The Teaching Compact

As one of the last cohort of flesh-and-bone tenured teachers of non-STEM courses at the postsecondary level, allow me to express what always ought to have been better understood, in this last light before the machines take over teaching as they have already begun to take over grading. Administrators, we all recognize, have long since been replaced by robots, whose reading is limited to grant applications and teaching evaluations.

I, as the professor, am not primarily interested in assessment. I want you to leave each class, and the course over all, curious, critically aware, and eager to find time to read, to look, and to discuss the subject further — equipped to carry on rather than crowned with credits for your grade-point average.

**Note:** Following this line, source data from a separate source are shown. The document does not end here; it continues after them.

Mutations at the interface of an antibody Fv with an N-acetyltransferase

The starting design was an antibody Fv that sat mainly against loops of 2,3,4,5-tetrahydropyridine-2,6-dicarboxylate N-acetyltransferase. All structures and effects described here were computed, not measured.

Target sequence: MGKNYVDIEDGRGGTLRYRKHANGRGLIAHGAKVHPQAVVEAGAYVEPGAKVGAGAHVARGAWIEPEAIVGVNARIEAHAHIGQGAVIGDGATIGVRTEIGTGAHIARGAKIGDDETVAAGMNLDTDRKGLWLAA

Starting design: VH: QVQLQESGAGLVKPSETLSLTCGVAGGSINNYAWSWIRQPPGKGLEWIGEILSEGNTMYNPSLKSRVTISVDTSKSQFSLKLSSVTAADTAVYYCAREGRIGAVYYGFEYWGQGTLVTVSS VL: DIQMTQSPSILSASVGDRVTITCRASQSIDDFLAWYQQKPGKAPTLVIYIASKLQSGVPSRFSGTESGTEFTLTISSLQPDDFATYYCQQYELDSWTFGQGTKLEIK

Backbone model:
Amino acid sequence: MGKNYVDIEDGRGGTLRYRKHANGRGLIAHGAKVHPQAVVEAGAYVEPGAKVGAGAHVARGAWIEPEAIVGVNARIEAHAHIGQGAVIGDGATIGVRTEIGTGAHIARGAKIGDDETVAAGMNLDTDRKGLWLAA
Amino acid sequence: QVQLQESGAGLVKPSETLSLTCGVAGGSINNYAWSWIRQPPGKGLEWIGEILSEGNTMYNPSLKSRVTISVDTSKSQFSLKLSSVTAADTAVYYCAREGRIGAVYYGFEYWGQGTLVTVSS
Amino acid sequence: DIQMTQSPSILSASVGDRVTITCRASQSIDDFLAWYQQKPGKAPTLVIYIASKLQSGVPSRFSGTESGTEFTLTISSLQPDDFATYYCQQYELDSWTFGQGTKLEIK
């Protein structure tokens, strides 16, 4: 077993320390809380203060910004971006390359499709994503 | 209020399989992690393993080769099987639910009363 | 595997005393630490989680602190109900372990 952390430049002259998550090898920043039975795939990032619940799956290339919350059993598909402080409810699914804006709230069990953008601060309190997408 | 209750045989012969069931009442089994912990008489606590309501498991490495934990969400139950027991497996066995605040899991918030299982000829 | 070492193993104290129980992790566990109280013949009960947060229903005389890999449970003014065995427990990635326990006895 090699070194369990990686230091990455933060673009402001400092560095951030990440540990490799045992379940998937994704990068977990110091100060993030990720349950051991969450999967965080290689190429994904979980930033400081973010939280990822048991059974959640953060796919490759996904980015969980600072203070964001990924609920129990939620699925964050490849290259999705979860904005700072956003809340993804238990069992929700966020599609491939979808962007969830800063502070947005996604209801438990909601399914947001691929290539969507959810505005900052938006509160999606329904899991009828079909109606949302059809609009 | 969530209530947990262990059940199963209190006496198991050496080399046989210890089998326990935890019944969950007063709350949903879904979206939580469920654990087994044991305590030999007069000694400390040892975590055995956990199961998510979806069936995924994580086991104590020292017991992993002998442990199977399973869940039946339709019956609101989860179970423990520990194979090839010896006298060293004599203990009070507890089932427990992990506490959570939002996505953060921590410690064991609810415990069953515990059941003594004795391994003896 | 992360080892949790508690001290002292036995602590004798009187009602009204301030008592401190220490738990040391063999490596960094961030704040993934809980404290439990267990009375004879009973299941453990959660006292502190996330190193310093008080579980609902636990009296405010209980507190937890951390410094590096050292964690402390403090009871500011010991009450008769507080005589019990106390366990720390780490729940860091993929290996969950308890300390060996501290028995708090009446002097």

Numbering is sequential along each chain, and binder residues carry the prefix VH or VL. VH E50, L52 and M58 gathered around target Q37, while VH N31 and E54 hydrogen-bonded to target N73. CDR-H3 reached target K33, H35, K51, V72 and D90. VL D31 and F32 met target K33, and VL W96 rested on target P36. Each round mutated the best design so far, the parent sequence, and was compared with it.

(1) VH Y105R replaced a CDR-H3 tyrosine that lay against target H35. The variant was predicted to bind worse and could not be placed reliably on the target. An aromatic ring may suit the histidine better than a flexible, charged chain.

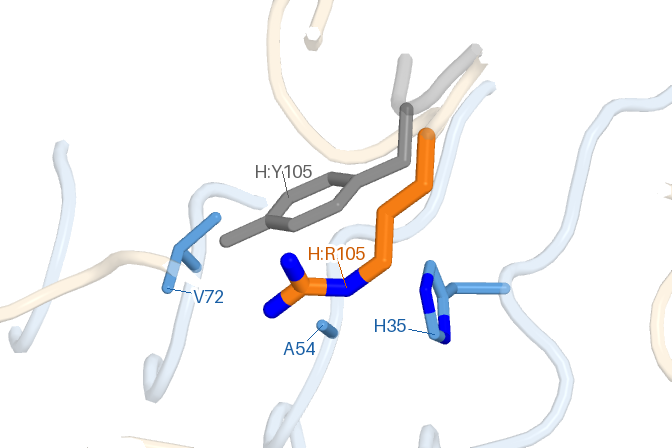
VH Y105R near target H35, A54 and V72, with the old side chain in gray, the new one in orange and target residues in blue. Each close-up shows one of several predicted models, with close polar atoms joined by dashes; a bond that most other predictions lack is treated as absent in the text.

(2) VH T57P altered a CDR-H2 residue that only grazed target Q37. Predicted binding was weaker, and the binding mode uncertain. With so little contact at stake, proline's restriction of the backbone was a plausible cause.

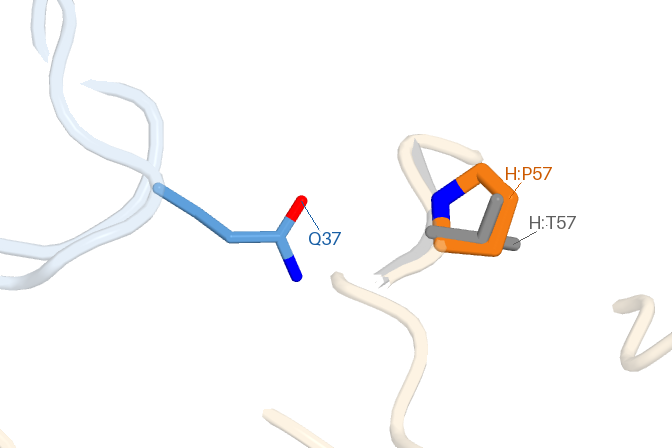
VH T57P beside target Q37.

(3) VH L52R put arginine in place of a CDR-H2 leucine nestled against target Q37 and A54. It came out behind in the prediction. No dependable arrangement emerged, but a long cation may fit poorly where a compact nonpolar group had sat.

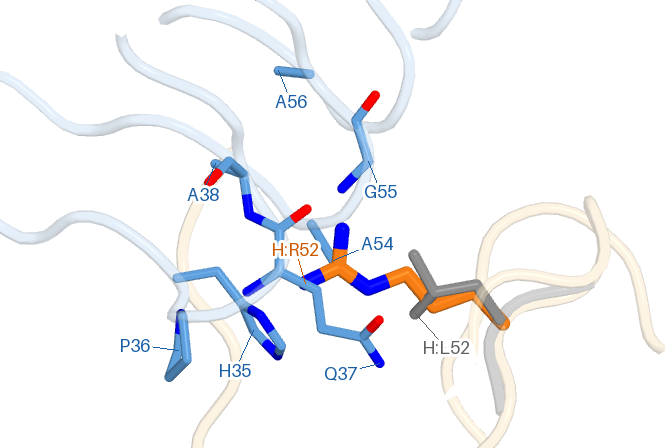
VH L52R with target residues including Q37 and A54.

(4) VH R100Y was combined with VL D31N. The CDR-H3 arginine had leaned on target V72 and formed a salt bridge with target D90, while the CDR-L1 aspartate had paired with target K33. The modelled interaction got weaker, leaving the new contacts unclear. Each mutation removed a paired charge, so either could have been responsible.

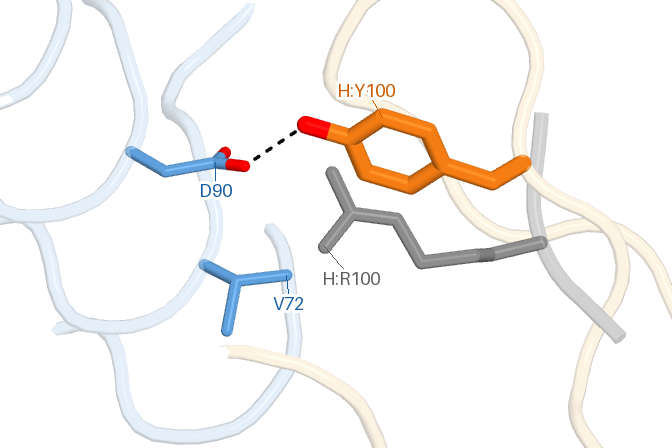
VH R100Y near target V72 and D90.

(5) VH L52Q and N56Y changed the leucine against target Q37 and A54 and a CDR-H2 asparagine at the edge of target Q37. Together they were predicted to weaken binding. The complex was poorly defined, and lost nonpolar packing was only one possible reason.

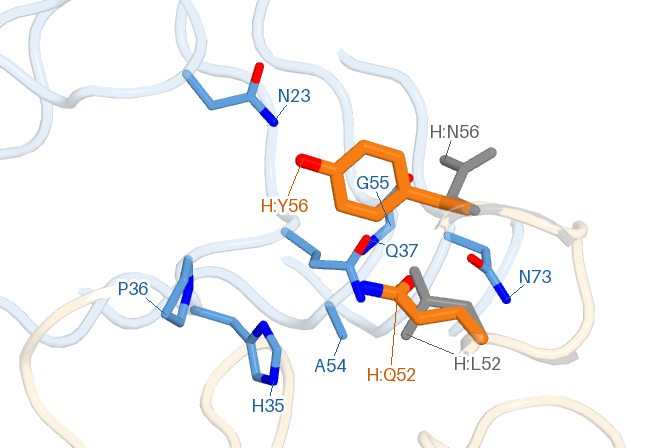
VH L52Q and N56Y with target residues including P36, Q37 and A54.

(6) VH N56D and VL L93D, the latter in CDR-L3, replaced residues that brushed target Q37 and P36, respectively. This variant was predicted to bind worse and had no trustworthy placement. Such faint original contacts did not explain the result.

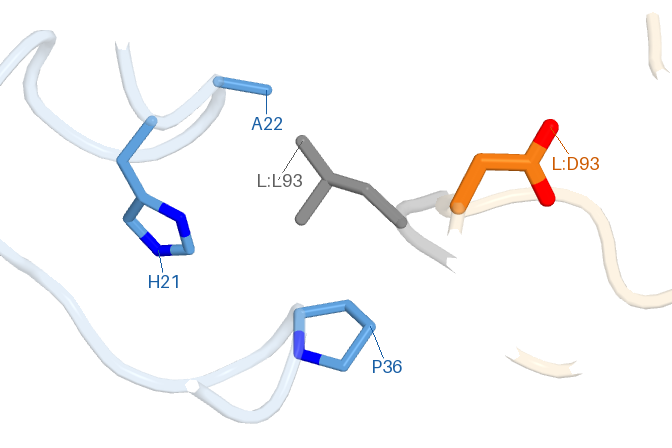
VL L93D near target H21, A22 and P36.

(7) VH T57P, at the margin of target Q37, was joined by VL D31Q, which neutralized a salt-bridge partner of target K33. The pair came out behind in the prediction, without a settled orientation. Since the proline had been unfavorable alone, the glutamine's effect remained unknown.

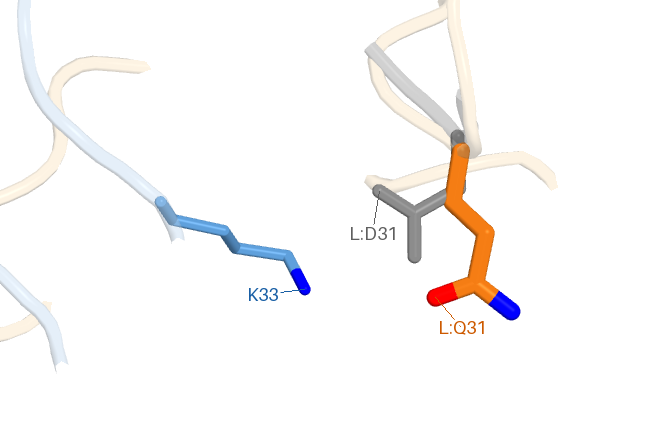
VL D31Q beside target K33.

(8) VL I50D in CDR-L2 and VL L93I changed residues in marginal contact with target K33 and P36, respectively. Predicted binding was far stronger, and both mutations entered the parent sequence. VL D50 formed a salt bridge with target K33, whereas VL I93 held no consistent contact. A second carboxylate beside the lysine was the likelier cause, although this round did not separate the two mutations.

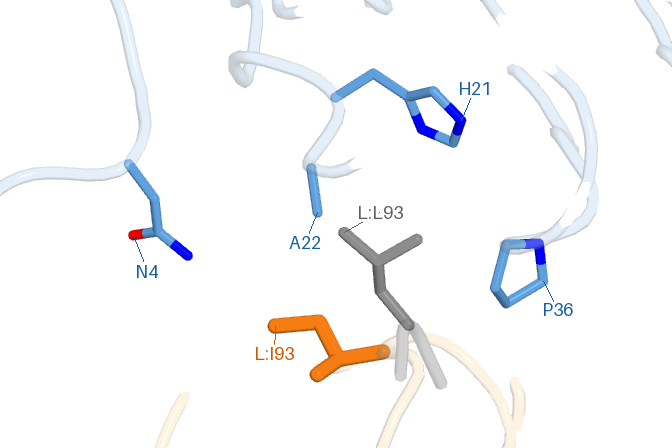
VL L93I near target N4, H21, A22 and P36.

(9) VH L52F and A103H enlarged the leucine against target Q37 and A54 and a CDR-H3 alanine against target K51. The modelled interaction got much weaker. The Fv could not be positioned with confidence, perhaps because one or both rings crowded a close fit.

For my part, I will not be interrupted by the phone during class or meetings with you. I will be available if you want help in understanding the material. I will be thinking about what I teach and will come prepared and on time for class. I will teach a subject I think is worth your time in the long run, even if it offers little immediate practical application. I will never give the same course twice, because I am not a machine, and you aren’t, either. I will demand that you articulate your ideas, and I will listen to and read your efforts myself. I want you to learn the pleasures and benefits of concentration, both communal and individual, all the more so in an age of constant interruptions and distractions.

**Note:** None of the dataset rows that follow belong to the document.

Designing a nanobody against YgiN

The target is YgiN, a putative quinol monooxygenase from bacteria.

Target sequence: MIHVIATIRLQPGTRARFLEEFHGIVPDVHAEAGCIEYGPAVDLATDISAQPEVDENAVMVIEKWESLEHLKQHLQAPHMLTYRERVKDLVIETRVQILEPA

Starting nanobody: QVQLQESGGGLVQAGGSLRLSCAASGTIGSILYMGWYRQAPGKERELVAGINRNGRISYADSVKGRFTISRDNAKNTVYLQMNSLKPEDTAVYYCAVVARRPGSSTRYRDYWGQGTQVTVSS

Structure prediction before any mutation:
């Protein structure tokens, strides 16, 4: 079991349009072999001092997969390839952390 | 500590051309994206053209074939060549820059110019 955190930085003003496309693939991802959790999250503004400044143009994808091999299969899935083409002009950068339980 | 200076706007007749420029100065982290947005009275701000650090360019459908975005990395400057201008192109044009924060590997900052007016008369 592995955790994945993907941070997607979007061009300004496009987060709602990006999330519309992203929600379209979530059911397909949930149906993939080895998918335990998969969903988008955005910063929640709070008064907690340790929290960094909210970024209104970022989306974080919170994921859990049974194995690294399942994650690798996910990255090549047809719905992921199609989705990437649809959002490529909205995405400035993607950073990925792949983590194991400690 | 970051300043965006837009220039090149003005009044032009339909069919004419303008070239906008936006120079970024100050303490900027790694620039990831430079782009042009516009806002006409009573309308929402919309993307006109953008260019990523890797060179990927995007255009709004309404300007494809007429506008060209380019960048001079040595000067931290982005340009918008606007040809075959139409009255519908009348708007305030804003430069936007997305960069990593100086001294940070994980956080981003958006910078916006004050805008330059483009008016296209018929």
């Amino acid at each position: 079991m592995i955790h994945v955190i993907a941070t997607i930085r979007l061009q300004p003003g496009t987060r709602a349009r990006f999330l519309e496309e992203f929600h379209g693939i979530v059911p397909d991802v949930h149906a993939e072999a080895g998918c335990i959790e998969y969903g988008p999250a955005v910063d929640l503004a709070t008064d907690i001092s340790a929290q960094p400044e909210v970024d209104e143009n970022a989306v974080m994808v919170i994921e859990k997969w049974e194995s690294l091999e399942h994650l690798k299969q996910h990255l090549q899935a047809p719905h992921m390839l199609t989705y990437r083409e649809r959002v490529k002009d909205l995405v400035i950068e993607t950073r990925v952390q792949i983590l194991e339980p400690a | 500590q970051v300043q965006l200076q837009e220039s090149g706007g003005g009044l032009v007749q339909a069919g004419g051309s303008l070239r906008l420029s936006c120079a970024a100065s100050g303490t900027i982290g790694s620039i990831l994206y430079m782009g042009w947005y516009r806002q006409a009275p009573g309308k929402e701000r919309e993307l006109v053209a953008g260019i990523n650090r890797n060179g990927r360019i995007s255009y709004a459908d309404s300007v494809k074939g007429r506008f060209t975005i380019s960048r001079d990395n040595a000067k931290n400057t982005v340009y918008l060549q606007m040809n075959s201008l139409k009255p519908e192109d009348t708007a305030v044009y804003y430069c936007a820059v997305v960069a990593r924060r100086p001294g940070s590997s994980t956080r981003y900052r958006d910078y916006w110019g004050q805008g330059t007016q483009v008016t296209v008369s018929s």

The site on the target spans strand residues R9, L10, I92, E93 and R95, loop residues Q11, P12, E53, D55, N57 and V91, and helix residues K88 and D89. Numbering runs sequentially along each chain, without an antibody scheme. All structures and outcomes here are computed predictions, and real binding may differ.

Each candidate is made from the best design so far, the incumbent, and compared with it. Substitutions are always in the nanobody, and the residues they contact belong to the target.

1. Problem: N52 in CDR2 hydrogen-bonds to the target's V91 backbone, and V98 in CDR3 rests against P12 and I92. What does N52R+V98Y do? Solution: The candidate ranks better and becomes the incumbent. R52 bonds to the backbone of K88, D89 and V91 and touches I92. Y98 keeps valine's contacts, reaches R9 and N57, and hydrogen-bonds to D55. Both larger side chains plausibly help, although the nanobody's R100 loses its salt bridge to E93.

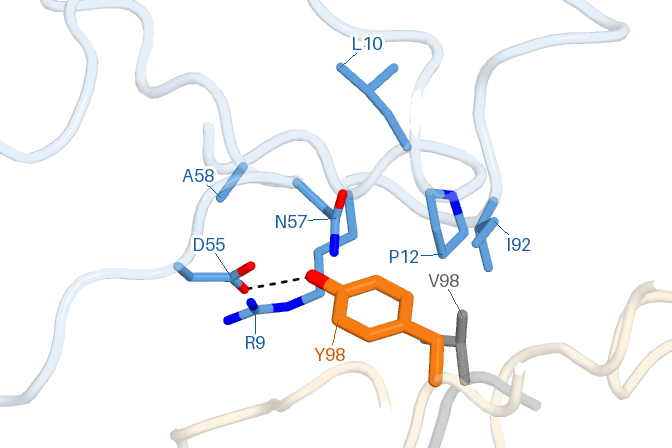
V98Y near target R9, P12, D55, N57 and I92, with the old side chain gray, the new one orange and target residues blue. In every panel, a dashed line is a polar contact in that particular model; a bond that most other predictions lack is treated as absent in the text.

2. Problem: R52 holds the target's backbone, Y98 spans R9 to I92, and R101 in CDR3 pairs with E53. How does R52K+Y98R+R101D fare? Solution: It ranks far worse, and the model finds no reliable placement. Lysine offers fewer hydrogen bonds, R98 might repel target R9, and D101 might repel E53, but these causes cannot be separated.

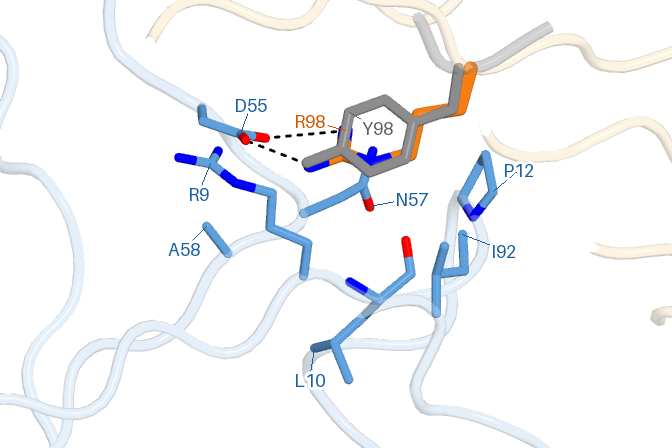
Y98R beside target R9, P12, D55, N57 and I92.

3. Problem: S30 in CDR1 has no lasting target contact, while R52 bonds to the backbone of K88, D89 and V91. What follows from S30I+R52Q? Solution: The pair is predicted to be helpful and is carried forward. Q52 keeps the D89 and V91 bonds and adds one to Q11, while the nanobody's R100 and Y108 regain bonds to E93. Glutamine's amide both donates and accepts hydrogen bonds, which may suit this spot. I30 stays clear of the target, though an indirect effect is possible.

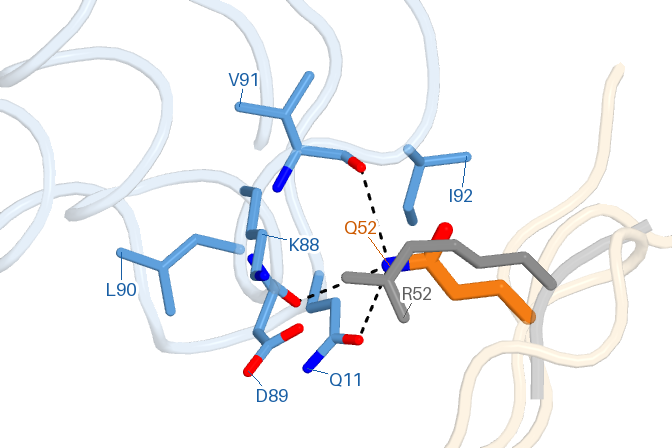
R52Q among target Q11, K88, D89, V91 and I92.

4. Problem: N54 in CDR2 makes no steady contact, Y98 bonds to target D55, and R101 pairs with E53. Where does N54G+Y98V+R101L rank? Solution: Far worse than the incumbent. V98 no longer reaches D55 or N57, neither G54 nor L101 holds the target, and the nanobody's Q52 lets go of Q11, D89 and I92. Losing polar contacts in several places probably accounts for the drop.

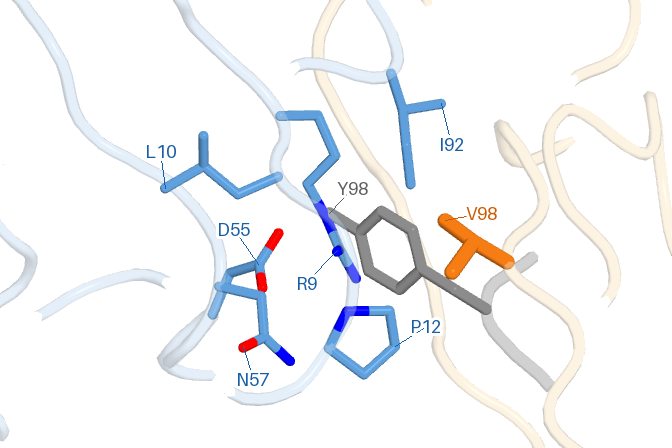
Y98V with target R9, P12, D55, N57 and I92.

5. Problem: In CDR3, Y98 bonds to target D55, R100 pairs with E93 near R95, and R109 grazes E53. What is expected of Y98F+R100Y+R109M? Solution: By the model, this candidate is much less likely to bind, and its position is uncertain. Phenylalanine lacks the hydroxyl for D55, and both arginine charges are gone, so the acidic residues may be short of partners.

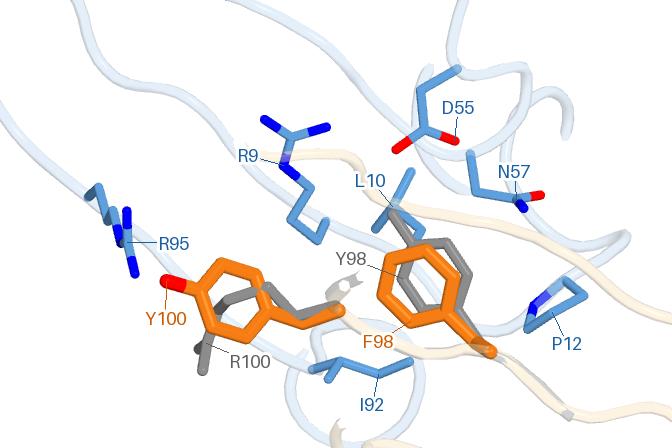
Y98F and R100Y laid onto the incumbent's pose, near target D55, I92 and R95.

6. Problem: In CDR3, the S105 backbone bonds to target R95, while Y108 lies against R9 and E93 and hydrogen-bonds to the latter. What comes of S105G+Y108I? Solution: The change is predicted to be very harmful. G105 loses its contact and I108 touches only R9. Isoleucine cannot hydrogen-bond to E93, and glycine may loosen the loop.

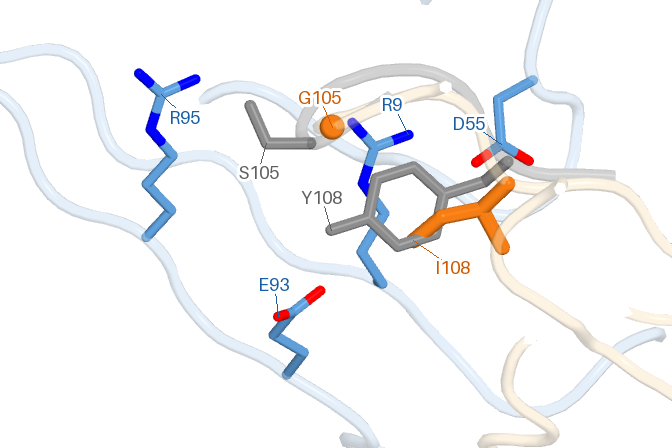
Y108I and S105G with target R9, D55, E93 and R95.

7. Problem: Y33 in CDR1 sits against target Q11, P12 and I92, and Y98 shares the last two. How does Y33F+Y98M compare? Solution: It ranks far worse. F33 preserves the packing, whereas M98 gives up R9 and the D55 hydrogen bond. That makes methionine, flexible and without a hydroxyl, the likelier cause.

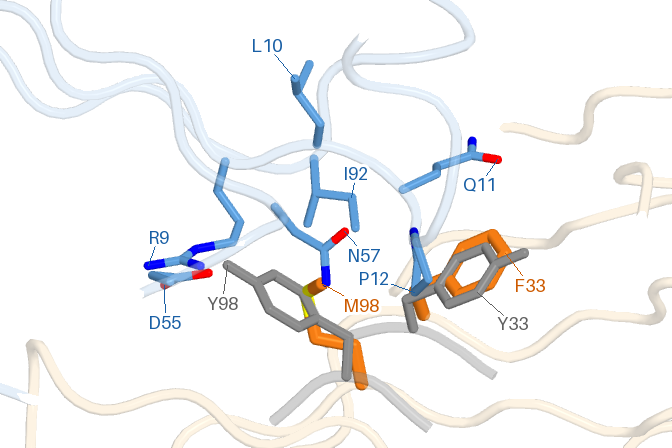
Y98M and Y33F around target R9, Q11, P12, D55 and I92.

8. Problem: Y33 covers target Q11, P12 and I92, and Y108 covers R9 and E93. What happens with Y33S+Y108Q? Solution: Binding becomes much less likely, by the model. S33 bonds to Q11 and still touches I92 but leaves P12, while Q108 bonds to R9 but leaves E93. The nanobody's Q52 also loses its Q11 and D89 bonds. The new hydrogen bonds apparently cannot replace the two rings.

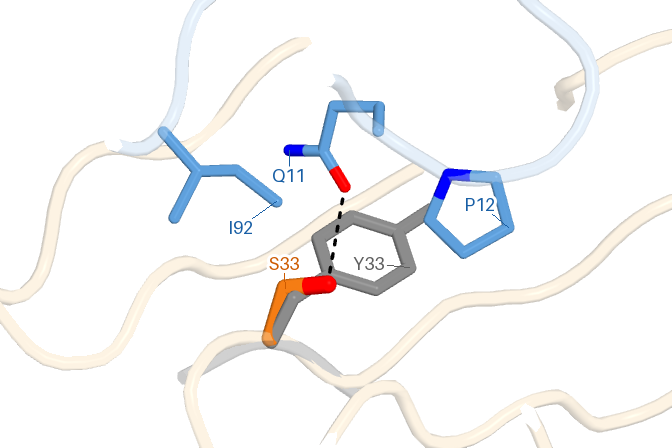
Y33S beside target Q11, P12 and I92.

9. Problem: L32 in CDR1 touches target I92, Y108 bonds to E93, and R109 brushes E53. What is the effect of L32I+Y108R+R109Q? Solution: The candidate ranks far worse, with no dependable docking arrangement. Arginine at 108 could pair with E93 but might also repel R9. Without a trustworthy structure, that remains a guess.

I want to introduce you to some of the great writings and works of art of our intellectual tradition, some famous and others not, my individual but not utterly idiosyncratic selection of meat (and vegetable) worthy for you to feast on. I will not follow a textbook and call that teaching. I will not encourage your classmates to talk if they have not prepared adequately beforehand.

I will not have a detailed and preconceived idea of what you should learn or accomplish in the class, other than intensive, careful, self-critical work, and a bit of basic memorization that will do you no harm.

I expect you not to exit the room during class, either electronically or to use the restroom; I expect you to stay awake in class and respond to questions. I expect you to do the reading and to come prepared to ask questions about anything you might not have understood. I expect you to spend long hours on written assignments — a term paper should be thought about over the length of the term (sustained, independent effort is one of the primary lessons of the liberal arts), library books should be consulted. and the writing should be done over a period extended enough  to allow time for revisions both drastic and minute.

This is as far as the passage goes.